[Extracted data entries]
+++++

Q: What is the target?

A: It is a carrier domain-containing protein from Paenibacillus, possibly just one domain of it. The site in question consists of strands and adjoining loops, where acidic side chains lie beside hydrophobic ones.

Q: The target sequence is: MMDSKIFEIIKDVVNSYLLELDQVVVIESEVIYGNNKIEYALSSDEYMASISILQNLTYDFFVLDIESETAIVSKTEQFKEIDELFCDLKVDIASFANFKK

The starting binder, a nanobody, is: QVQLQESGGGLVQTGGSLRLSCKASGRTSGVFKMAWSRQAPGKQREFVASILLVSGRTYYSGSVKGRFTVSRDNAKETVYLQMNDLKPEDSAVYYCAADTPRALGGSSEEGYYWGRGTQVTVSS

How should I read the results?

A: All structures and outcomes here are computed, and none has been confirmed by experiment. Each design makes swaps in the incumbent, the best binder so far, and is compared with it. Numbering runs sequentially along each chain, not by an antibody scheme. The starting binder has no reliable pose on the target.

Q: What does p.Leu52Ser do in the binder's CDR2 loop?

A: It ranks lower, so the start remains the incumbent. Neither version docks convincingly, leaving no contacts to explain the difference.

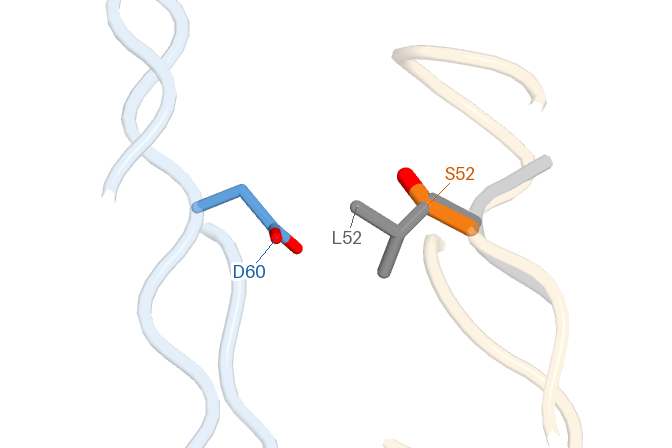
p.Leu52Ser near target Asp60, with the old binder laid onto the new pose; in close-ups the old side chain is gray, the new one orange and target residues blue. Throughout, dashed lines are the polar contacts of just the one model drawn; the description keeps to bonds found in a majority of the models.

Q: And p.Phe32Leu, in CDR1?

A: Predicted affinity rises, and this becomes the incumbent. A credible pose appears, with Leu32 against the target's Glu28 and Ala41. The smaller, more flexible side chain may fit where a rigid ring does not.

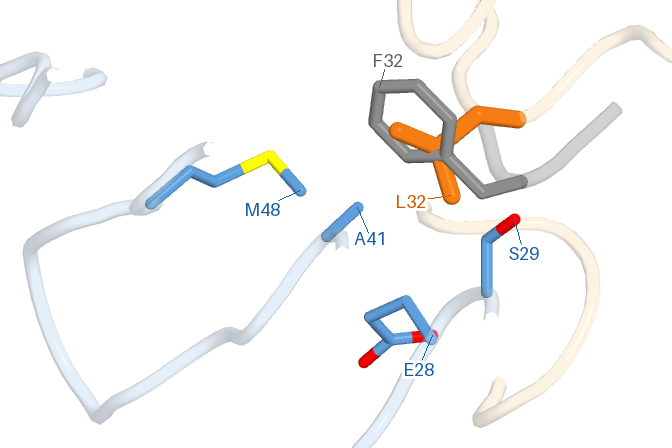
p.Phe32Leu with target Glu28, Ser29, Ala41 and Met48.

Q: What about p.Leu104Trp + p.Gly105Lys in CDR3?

+++++

• _Work request_
Copy exactly the lines from the top of the entries through the line with "How should I read the results?" in it, please, keeping both ends and adding nothing.

• _Response to this task_
Q: What is the target?

A: It is a carrier domain-containing protein from Paenibacillus, possibly just one domain of it. The site in question consists of strands and adjoining loops, where acidic side chains lie beside hydrophobic ones.

Q: The target sequence is: MMDSKIFEIIKDVVNSYLLELDQVVVIESEVIYGNNKIEYALSSDEYMASISILQNLTYDFFVLDIESETAIVSKTEQFKEIDELFCDLKVDIASFANFKK

The starting binder, a nanobody, is: QVQLQESGGGLVQTGGSLRLSCKASGRTSGVFKMAWSRQAPGKQREFVASILLVSGRTYYSGSVKGRFTVSRDNAKETVYLQMNDLKPEDSAVYYCAADTPRALGGSSEEGYYWGRGTQVTVSS

How should I read the results?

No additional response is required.